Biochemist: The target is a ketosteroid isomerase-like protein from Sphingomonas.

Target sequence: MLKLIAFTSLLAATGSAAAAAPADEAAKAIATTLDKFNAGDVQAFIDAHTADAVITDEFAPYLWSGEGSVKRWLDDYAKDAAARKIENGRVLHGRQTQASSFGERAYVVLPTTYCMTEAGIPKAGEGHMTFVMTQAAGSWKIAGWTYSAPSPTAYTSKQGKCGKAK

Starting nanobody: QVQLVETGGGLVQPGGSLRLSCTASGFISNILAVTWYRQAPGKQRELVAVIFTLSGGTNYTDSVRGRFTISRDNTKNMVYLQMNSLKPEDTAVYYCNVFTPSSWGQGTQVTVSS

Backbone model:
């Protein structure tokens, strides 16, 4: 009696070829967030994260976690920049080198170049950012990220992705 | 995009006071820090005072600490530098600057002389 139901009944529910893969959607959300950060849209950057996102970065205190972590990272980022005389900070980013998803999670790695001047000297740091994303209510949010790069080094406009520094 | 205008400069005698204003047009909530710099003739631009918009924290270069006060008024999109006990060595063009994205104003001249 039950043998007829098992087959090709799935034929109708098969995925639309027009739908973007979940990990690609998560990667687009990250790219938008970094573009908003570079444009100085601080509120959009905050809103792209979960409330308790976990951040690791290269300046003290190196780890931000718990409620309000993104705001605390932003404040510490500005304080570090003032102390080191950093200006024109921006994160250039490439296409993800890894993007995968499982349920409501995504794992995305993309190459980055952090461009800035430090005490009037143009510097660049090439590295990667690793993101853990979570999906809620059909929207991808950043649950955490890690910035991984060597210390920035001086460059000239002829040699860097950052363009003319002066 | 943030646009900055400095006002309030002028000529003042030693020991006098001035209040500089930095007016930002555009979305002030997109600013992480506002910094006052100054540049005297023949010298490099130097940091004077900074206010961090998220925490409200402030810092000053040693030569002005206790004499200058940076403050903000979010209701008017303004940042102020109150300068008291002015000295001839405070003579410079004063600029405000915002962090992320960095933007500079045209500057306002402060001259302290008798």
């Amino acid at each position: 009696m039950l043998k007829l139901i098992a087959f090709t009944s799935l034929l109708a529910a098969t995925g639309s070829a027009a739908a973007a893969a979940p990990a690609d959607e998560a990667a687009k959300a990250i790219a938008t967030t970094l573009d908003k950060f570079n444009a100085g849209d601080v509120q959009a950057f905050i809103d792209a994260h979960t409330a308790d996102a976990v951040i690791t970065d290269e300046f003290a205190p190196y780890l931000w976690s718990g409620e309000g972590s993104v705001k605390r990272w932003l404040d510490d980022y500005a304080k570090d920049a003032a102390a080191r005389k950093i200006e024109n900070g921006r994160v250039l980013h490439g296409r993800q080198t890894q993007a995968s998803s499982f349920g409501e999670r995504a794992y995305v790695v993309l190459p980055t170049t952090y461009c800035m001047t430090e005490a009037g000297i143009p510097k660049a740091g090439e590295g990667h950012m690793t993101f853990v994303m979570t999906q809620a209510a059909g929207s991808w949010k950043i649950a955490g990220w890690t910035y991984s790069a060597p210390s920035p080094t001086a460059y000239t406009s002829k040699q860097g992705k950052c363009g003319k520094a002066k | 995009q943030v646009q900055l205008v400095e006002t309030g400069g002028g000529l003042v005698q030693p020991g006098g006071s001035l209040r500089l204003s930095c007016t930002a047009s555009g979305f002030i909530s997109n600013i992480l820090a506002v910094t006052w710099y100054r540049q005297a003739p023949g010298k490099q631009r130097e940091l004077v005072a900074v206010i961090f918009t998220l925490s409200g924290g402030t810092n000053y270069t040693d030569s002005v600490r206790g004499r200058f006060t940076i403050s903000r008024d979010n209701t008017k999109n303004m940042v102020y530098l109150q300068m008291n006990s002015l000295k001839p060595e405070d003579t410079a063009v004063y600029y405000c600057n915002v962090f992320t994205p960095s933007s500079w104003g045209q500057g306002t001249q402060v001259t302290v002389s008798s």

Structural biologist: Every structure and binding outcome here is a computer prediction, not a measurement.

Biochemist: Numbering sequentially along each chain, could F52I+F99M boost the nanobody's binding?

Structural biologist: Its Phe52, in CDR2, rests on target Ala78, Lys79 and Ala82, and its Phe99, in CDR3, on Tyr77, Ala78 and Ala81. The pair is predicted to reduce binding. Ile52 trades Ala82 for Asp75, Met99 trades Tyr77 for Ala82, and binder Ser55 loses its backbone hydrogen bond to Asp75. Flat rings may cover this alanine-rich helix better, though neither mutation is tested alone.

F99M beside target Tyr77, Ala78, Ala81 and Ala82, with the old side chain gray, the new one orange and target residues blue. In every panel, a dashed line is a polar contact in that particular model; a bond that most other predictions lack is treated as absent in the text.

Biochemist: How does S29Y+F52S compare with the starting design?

_ _ _ _ _

> **Exercise directions**
Output the records exactly, including every line.

> **Exercise output**
Biochemist: The target is a ketosteroid isomerase-like protein from Sphingomonas.

Target sequence: MLKLIAFTSLLAATGSAAAAAPADEAAKAIATTLDKFNAGDVQAFIDAHTADAVITDEFAPYLWSGEGSVKRWLDDYAKDAAARKIENGRVLHGRQTQASSFGERAYVVLPTTYCMTEAGIPKAGEGHMTFVMTQAAGSWKIAGWTYSAPSPTAYTSKQGKCGKAK

Starting nanobody: QVQLVETGGGLVQPGGSLRLSCTASGFISNILAVTWYRQAPGKQRELVAVIFTLSGGTNYTDSVRGRFTISRDNTKNMVYLQMNSLKPEDTAVYYCNVFTPSSWGQGTQVTVSS

Backbone model:
């Protein structure tokens, strides 16, 4: 009696070829967030994260976690920049080198170049950012990220992705 | 995009006071820090005072600490530098600057002389 139901009944529910893969959607959300950060849209950057996102970065205190972590990272980022005389900070980013998803999670790695001047000297740091994303209510949010790069080094406009520094 | 205008400069005698204003047009909530710099003739631009918009924290270069006060008024999109006990060595063009994205104003001249 039950043998007829098992087959090709799935034929109708098969995925639309027009739908973007979940990990690609998560990667687009990250790219938008970094573009908003570079444009100085601080509120959009905050809103792209979960409330308790976990951040690791290269300046003290190196780890931000718990409620309000993104705001605390932003404040510490500005304080570090003032102390080191950093200006024109921006994160250039490439296409993800890894993007995968499982349920409501995504794992995305993309190459980055952090461009800035430090005490009037143009510097660049090439590295990667690793993101853990979570999906809620059909929207991808950043649950955490890690910035991984060597210390920035001086460059000239002829040699860097950052363009003319002066 | 943030646009900055400095006002309030002028000529003042030693020991006098001035209040500089930095007016930002555009979305002030997109600013992480506002910094006052100054540049005297023949010298490099130097940091004077900074206010961090998220925490409200402030810092000053040693030569002005206790004499200058940076403050903000979010209701008017303004940042102020109150300068008291002015000295001839405070003579410079004063600029405000915002962090992320960095933007500079045209500057306002402060001259302290008798």
């Amino acid at each position: 009696m039950l043998k007829l139901i098992a087959f090709t009944s799935l034929l109708a529910a098969t995925g639309s070829a027009a739908a973007a893969a979940p990990a690609d959607e998560a990667a687009k959300a990250i790219a938008t967030t970094l573009d908003k950060f570079n444009a100085g849209d601080v509120q959009a950057f905050i809103d792209a994260h979960t409330a308790d996102a976990v951040i690791t970065d290269e300046f003290a205190p190196y780890l931000w976690s718990g409620e309000g972590s993104v705001k605390r990272w932003l404040d510490d980022y500005a304080k570090d920049a003032a102390a080191r005389k950093i200006e024109n900070g921006r994160v250039l980013h490439g296409r993800q080198t890894q993007a995968s998803s499982f349920g409501e999670r995504a794992y995305v790695v993309l190459p980055t170049t952090y461009c800035m001047t430090e005490a009037g000297i143009p510097k660049a740091g090439e590295g990667h950012m690793t993101f853990v994303m979570t999906q809620a209510a059909g929207s991808w949010k950043i649950a955490g990220w890690t910035y991984s790069a060597p210390s920035p080094t001086a460059y000239t406009s002829k040699q860097g992705k950052c363009g003319k520094a002066k | 995009q943030v646009q900055l205008v400095e006002t309030g400069g002028g000529l003042v005698q030693p020991g006098g006071s001035l209040r500089l204003s930095c007016t930002a047009s555009g979305f002030i909530s997109n600013i992480l820090a506002v910094t006052w710099y100054r540049q005297a003739p023949g010298k490099q631009r130097e940091l004077v005072a900074v206010i961090f918009t998220l925490s409200g924290g402030t810092n000053y270069t040693d030569s002005v600490r206790g004499r200058f006060t940076i403050s903000r008024d979010n209701t008017k999109n303004m940042v102020y530098l109150q300068m008291n006990s002015l000295k001839p060595e405070d003579t410079a063009v004063y600029y405000c600057n915002v962090f992320t994205p960095s933007s500079w104003g045209q500057g306002t001249q402060v001259t302290v002389s008798s």

Structural biologist: Every structure and binding outcome here is a computer prediction, not a measurement.

Biochemist: Numbering sequentially along each chain, could F52I+F99M boost the nanobody's binding?

Structural biologist: Its Phe52, in CDR2, rests on target Ala78, Lys79 and Ala82, and its Phe99, in CDR3, on Tyr77, Ala78 and Ala81. The pair is predicted to reduce binding. Ile52 trades Ala82 for Asp75, Met99 trades Tyr77 for Ala82, and binder Ser55 loses its backbone hydrogen bond to Asp75. Flat rings may cover this alanine-rich helix better, though neither mutation is tested alone.

F99M beside target Tyr77, Ala78, Ala81 and Ala82, with the old side chain gray, the new one orange and target residues blue. In every panel, a dashed line is a polar contact in that particular model; a bond that most other predictions lack is treated as absent in the text.

Biochemist: How does S29Y+F52S compare with the starting design?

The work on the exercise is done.